Más adelante otra compañía
realizaba ejercicios para salvar una serie de obstáculos. Algunos de
sus componentes no lo hacían todo lo bien que Medulio desearía.
—Ése que acaba de trepar
por el muro, que lo repita otra vez. Lo ha hecho muy despacio.
—¡A la orden, mi general!
—contestó el instructor.
El soldado trepó el muro más
deprisa que la vez anterior.
—Eso ya está mejor —comentó
Medulio—. Quiero que todo el mundo ponga lo mejor de sí en la
instrucción. En ello nos va la vida a todos.
—¡Sí, señor! —respondió
la compañía a coro.
Medulio llegó a donde se
realizaban simulacros de lucha real. Los soldados utilizaban armas de
madera, sin filos ni puntas, para evitar al máximo herir a sus
propios compañeros. Pero la lucha entre ellos era lo más real
posible, evitando los impactos que pudieran causar lesiones a sus
oponentes.

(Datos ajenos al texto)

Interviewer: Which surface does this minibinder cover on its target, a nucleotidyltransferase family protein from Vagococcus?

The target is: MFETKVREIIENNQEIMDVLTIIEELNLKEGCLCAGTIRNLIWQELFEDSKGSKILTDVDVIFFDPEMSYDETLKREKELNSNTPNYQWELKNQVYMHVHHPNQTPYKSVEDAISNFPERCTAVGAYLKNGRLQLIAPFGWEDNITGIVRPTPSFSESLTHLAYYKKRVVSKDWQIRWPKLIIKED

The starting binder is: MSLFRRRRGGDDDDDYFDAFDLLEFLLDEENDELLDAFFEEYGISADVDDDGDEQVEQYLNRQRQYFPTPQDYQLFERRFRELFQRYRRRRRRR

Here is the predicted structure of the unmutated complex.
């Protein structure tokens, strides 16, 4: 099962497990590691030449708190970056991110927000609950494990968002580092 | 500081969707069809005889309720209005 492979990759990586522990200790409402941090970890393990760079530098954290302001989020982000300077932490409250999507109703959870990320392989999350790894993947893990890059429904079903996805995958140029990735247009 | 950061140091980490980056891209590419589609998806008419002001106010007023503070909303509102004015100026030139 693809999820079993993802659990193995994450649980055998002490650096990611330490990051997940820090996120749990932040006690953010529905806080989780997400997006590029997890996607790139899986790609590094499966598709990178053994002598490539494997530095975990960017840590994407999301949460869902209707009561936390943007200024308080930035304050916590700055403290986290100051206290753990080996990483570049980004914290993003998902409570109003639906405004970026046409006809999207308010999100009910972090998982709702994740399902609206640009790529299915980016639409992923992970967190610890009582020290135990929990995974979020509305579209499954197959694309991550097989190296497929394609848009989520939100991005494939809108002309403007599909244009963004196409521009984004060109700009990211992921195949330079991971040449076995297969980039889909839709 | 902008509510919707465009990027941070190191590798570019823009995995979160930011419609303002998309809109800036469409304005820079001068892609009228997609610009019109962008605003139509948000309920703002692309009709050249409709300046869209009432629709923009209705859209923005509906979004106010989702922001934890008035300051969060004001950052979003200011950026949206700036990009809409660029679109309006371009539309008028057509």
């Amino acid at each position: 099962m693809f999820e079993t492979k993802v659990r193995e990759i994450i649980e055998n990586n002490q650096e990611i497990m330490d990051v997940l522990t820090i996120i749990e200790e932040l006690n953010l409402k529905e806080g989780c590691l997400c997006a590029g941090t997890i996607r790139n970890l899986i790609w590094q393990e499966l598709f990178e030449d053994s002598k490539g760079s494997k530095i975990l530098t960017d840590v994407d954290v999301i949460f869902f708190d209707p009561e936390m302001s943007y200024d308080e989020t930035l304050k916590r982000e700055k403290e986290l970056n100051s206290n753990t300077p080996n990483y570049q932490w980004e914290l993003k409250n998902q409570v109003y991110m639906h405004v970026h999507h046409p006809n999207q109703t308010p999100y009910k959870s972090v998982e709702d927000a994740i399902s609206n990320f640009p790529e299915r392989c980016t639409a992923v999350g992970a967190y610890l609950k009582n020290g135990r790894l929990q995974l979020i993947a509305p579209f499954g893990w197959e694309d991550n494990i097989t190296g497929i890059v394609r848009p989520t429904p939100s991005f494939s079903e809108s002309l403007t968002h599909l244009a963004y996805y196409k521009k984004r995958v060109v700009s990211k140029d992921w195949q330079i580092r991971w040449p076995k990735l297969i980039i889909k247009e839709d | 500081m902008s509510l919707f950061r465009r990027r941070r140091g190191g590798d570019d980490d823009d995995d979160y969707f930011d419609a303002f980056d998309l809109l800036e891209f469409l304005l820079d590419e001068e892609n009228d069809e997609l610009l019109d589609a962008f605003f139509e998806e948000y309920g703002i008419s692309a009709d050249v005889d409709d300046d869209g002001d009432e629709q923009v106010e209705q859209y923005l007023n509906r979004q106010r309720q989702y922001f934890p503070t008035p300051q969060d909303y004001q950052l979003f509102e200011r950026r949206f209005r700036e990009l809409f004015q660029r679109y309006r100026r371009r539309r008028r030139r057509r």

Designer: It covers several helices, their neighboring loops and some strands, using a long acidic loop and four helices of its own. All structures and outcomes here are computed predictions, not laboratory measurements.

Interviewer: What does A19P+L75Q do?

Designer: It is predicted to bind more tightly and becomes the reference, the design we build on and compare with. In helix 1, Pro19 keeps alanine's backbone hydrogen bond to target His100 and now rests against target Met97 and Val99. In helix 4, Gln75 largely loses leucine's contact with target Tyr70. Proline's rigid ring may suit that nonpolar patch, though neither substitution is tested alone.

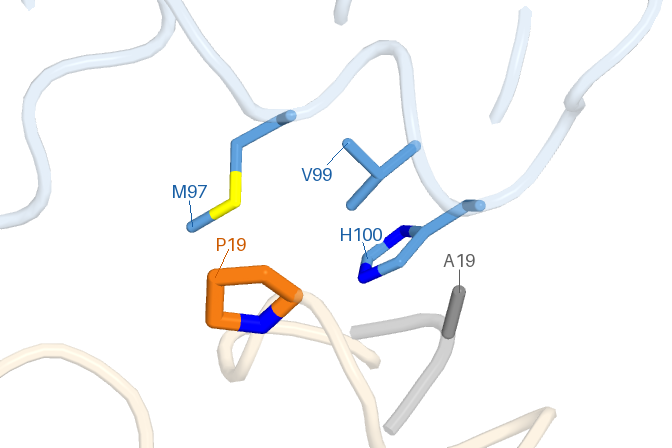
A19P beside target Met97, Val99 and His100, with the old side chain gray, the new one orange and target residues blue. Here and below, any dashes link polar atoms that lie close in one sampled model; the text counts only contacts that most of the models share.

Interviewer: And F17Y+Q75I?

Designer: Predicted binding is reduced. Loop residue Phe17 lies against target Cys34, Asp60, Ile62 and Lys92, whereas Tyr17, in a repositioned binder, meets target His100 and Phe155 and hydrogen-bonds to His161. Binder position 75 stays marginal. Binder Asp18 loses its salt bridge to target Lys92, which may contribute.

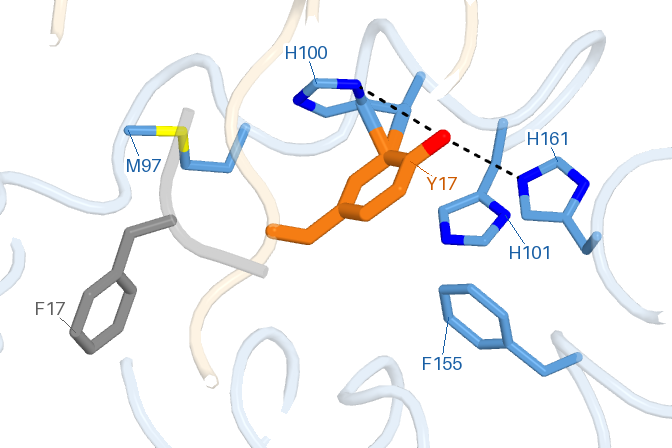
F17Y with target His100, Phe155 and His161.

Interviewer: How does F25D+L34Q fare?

Al final de los entrenamientos casi siempre resultaba
alguno contusionado o con alguna herida leve. A pesar de ello,
aquellos ejercicios eran absolutamente necesarios para preparar a los
futuros guerreros convenientemente para la lucha.
—¡Quiero
ver más decisión en vuestros ataques! —gritó Medulio a los que
combatían en aquel momento—. ¡Parecéis señoritas!
—¡Sí, mi general!
—contestó el instructor—. Ya lo habéis oído, tenéis que
combatir con más energía.
Un centinela se acercó a
Medulio a toda carrera.
—Señor, ha llegado un
emisario de Brigaecium. Su padre reclama su presencia con premura.
Medulio no se demoró un
instante. Tiró de las riendas de Pegaso y puso rumbo a la tienda de
su padre, que lo esperaba con gran impaciencia. El joven descabalgó
de un salto dejando el caballo a cargo de uno de los centinelas y se
precipitó en la tienda de su padre.
—¿Qué pasa, padre?
—preguntó nada más entrar—. ¿A qué vienen tantas prisas?
—Pasa, hijo —Elaeso le
pasó el brazo por la espalda y con la mano apoyada en el hombro lo
condujo junto al emisario—. Este hombre dice que un gran ejército
romano ha tomado Brigaecium
y que ahora se dirige por la margen derecha del Urbicus
hacia Bedunia.
No hay tiempo que
perder. Prepara todas las fuerzas disponibles para partir
inmediatamente. Yo personalmente dirigiré la operación.
—Pero, padre, ¿cómo vas a
ir tú? —protestó Medulio—. Tú te quedarás aquí para proteger
y defender el campamento.
—Aquí no se quedará nadie
que pueda luchar. Todos los hombres útiles deberán partir
inmediatamente al encuentro del ejército romano. ¿Queda bien
entendido?
—Sí, padre. Pero, ¿no
vamos a dejar a nadie aquí? —insinuó Medulio con cierta
perplejidad.
—No vamos a dejar a nadie,
hijo.
—¿Tantos son los invasores?
—se atrevió a preguntar Medulio.
—Según el emisario, se
calculan en más de tres mil.
—Padre, déjame a mí
dirigir la operación y quédate aquí para cuidar de los nuestros y
de la población civil.
—No, hijo. ¿Qué ejemplo
daría a mis soldados y en qué concepto me tendría mi pueblo si me
quedara aquí? Lo siento, pero debo ir como lo que soy, como el jefe
supremo del ejército. Mi honor y mi orgullo así me lo exigen.
Padre e hijo se abrazaron
mutuamente. Sabían que había llegado el momento de poner a prueba a
su ejército. También presentían que la batalla iba a ser ardua y
difícil. El número de combatientes del enemigo era muy superior al
de ellos, pero no podían quedarse de brazos cruzados. Tenían que
hacerles frente. No había tiempo que perder. Por eso Elaeso, después
de separar de sí con suavidad a su hijo, le ordenó nuevamente que
preparara las tropas. Había que partir enseguida.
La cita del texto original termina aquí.